This month’s Microsoft security bulletins got a lot of action with the “crypt.dll” ECC validation flaw (aka CurveBall aka ChainOfFools), but the Windows Remote Desktop Gateway (RD Gateway) ones – some remote code execution – warrant your immediate attention, specifically CVE-2020-0609 and CVE-2020-0610.
What follows is my thought process of how I investigate these kinds of vulnerabilities with a system like Censys.
Digging into Censys to find these hosts gets interesting. Briefly, because Censys records network observations, you have to figure out how the software presents itself on the network. For web-based software, Microsoft often has a specific header that expresses the product and version. But in this case, it doesn’t, so I have to rely on other signals to robustly identify candidates. My objective is to estimate the vulnerable population size, and maybe to support identifying assets in my network I need to patch or remediate.
Normally in this kind of scenario (no obvious marker like a distinctive web header), when I want to mine Censys for this data I begin with a free form text search with the product name, typically as a quoted string.

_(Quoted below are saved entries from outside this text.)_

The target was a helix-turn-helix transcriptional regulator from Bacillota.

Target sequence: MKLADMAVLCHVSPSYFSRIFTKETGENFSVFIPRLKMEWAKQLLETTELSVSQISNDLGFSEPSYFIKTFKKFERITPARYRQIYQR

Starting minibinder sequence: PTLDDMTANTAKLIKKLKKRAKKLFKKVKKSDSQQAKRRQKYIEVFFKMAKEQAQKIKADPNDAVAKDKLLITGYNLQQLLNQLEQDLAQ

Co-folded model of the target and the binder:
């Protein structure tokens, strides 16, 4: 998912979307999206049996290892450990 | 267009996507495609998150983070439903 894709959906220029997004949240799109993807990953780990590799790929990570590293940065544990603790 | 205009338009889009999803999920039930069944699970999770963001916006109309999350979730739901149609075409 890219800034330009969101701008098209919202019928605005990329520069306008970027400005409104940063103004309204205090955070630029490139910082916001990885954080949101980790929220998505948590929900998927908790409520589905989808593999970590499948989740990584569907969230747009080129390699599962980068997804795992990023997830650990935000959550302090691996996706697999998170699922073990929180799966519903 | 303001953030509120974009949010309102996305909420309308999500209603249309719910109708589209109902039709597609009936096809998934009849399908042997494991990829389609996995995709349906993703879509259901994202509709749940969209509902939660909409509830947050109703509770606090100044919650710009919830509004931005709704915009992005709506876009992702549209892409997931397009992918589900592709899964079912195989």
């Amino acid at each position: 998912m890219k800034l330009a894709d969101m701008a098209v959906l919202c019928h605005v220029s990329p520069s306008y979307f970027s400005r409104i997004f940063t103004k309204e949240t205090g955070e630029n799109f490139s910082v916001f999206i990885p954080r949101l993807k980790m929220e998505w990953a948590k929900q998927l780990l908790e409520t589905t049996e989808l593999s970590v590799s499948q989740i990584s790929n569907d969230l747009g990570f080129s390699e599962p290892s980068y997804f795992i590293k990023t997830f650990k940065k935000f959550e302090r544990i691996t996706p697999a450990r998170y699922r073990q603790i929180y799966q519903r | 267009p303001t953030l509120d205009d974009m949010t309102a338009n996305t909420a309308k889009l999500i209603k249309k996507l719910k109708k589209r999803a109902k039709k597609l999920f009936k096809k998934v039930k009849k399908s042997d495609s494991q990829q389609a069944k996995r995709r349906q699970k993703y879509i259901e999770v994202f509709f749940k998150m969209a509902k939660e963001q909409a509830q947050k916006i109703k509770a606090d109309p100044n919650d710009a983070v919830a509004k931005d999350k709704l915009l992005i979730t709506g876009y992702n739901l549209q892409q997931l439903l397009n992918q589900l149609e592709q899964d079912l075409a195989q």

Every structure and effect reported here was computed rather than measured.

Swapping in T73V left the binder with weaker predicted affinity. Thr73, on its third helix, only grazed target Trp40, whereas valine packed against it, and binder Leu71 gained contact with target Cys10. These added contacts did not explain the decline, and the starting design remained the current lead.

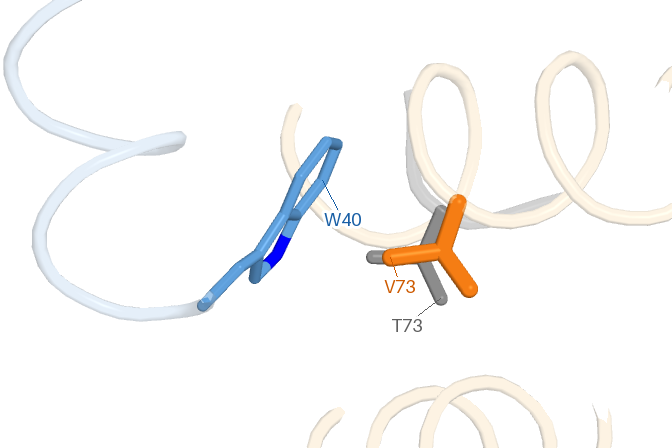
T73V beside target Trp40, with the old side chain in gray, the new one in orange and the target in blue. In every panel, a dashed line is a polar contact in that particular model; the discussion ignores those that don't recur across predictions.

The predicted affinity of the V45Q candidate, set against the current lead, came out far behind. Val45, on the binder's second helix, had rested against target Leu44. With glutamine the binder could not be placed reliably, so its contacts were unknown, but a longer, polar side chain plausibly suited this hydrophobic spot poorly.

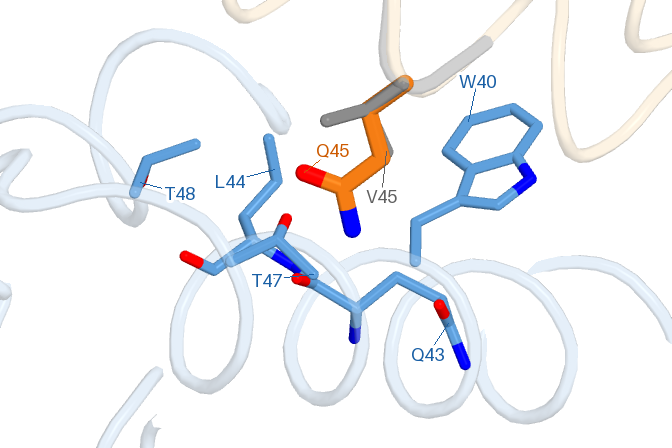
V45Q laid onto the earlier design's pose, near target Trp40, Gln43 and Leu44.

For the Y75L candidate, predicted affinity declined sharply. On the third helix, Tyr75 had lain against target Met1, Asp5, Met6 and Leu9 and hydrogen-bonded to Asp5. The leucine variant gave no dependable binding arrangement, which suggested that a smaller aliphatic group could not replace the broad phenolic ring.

https://censys.io/ipv4?q=%22Remote+Desktop+Web+Access%22
In this case, it brings back under 100 hosts, suggesting to me this isn’t the right query. I found a support article from Microsoft’s forums that describe the default Web RDP path (/rdweb). This string made a really effective query term because it is so unique. It turns out we see nearly 38000 servers with “/rdweb” in their web pages:
https://censys.io/ipv4?q=rdweb
From there you can further refine to constrain it to your org by CIDR, domain name, or the like. In this case we don’t have any version numbers presented by the Web RDP banner, but some products do. If we did have some, we would use those to refine the result set based on the range of vulnerable products from the vendor advisory.